The PEG 3000 is added and allowed to melt in the mixture. Half of
the water is added at 60.degree. C. and the resulting microemulsion
is cooled to 30.degree. C. where the ethanol and the rest of the
water is added forming an oil-in-water emulsion, which can be used
as a granulation medium.
Example 5
Liquid Crystalline Dispersion
[0075]
5 Akolip LM 45.0% Akosol 403 5.0% Rylo MG12 10.0% Water 40.0%
[0076] The solid components are melted at 60.degree. C. and
carefully mixed by gentle stirring. Water is added using vigorous
stirring to yield a semisolid, translucent, birefringent mass on
cooling to 30.degree.

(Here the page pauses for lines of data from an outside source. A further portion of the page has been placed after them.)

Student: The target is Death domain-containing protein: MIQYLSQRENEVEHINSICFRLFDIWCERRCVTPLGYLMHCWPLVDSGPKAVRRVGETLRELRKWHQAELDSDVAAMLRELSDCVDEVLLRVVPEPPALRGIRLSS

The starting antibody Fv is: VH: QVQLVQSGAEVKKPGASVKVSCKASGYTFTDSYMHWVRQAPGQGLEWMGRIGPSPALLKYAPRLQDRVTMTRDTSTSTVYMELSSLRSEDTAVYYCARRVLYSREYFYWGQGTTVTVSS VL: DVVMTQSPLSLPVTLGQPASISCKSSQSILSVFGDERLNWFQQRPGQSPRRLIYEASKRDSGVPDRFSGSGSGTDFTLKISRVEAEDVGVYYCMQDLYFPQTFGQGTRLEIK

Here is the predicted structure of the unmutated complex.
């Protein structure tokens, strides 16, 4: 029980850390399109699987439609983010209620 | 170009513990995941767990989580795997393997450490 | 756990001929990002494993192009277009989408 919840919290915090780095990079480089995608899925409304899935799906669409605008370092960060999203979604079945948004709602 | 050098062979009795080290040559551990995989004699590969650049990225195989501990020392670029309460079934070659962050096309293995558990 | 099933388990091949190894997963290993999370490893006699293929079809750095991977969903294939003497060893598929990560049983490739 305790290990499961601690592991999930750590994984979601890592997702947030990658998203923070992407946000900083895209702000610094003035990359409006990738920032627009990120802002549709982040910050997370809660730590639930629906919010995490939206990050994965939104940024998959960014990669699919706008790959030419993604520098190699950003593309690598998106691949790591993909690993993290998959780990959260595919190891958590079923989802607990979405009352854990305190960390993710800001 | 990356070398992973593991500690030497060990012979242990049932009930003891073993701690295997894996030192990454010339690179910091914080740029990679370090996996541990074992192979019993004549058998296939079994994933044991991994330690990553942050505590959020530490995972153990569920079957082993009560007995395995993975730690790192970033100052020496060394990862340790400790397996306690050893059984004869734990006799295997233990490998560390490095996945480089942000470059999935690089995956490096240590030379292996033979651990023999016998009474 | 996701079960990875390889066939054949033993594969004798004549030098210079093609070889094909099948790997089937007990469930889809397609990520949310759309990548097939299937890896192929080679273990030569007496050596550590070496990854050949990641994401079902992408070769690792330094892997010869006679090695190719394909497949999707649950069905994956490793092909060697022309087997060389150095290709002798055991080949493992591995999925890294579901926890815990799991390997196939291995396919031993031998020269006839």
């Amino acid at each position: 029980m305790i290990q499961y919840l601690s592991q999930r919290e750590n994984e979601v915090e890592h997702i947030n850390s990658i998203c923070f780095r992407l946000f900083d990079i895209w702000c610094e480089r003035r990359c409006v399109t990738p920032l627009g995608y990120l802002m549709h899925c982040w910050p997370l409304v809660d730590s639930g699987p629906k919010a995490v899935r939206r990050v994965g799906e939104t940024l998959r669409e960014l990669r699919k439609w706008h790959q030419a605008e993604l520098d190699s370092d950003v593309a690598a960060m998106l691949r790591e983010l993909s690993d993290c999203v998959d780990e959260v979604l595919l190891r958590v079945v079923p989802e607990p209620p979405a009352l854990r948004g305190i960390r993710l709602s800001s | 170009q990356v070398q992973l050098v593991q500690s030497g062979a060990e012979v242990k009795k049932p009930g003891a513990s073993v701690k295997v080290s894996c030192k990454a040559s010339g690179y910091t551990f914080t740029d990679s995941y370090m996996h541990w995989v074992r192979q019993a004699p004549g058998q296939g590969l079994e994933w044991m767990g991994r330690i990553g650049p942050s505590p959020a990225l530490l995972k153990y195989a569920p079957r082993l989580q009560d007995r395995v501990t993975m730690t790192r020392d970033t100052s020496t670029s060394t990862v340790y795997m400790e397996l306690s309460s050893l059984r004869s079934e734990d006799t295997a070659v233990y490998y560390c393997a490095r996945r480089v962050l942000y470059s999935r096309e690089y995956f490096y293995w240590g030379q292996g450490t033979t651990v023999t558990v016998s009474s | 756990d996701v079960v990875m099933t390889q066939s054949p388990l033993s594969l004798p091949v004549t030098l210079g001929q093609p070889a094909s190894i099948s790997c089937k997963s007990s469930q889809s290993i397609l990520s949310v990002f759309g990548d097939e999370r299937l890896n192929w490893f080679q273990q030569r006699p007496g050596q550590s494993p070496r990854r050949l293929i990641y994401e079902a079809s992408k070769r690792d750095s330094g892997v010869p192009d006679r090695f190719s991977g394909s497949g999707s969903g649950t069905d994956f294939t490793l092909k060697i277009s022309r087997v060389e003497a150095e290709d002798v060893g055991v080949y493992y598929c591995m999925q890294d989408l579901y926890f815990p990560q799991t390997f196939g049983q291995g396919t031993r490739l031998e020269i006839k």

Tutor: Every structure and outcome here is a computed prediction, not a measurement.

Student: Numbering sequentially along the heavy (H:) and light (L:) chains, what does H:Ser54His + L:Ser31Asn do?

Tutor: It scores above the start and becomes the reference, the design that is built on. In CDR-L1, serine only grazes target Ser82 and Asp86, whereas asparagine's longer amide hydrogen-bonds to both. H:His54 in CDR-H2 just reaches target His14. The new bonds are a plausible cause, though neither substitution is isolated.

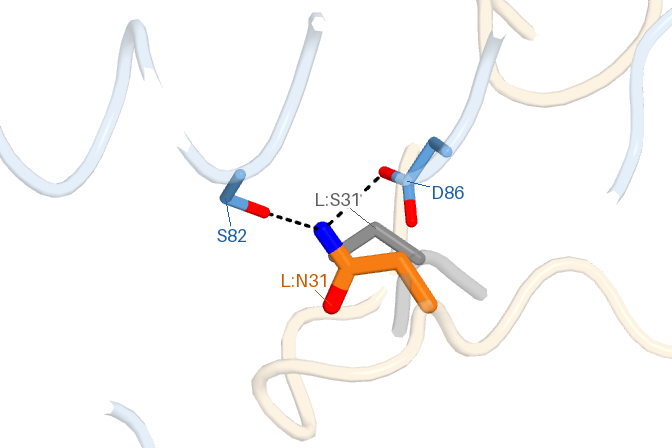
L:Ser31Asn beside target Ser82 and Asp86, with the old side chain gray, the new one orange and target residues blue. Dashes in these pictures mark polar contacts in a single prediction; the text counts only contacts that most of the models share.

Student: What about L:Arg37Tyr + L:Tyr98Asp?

C. The liquid crystal formed in this way may
be dispersed in additional water or in liquid oil or a melted fat
to obtain a suitable granulation medium.
Example 6
Liquid Crystalline Dispersion
[0077]
6 Akolip LM 15.0% Akosol 403 5.0% Rylo MG12 25.0% Water 55.0%
[0078] The solid components are melted at 60.degree. C. and
carefully mixed by gentle stirring. Water is added using vigorous
stirring to yield a semisolid, translucent, birefringent mass on
cooling to 30.degree. C. The liquid crystal formed in this way may
be dispersed in additional water or in liquid oil or a melted fat
to obtain a suitable granulation medium. Oil soluble or sensitive
actives as well as auxiliary ingredients can be added to the
dispersion or even before performing the dispersion.
Example 7
Granulation Medium Containing Curcumin as a Model Drug Compound
[0079]
7 Akolip LM 37.1% Akoline MCM 15.9% Curcumin 14.0% Ethanol, 99.5%
33.0%
[0080] The surfactants, Akolip LM and Akoline MCM, are melted and
mixed at 60.degree. C. The ethanol is added to the heated
surfactant mixture during mixing. After cooling to 40.degree. C.,
curcumin is added and the mixture is gently stirred until it is
dissolved. The resulting liquid can be used as a granulation
medium.
Example 8
Granulation Medium Containing Naproxene
[0081]
8 Akoline MCM 14.0% Tween 80 61.0% Naproxene 10.0% Ethanol 99.5%
15.0%
[0082] The surfactants, Akoline MCM and Tween 80, are melted and
mixed at 60.degree. C. The ethanol is added to the heated
surfactant mixture during mixing. After cooling to 40.degree. C.,
naproxene is added and the mixture is gently stirred until it is
dissolved. The resulting liquid can be used as a granulation
medium.
Example 9
Granulation Medium Containing Indomethacin
[0083]
9 Akoline MCM 21.6% Tween 80 50.4% Indomethacin 8.0% Ethanol 99.5%
20.0%
[0084] The surfactants, Akoline MCM and Tween 80, are melted and
mixed at 60.degree. C. The ethanol is added to the heated
surfactant mixture during mixing. After cooling to 40.degree. C.,
indomethacin is added and the mixture is gently stirred until it is
dissolved. The resulting liquid can be used as a granulation
medium.
Example 10
Granulation Medium Containing Cyclosporine-A
[0085]
10 Akolip LM 35.0% Akoline MCM 15.0% Cyclosporine-A 16.7% Ethanol,
99.5% 33.3%
[0086] The surfactants, Akolip LM and Akoline MCM, are mixed in the
pre-heated ethanol, 40.degree. C. Cyclosporine-A is added and the
mixture is gently stirred until it is dissolved. The resulting
liquid can be used as a granulation medium.
Example 11
Wet Granulation Process Using a Soluble Filler
[0087] The granulation medium is prepared according to any of the
Examples 1-10 and added to lactose or an equivalent filler. The
amount of water in the granulation medium, if used, is optimised,
as is the total amount of granulation fluid. The granulation is
performed in ordinary pharmaceutical equipment, e.g. high shear
mixer etc. The wet mass is dried on trays or in a fluid bed at
temperatures of about 20-60.degree. C. The dry granules are passed
through a sieve from approx. 500 to 1000 .mu.m. The total amount of
granulation medium depends on the composition of the medium. After
drying a second granulation step could be performed.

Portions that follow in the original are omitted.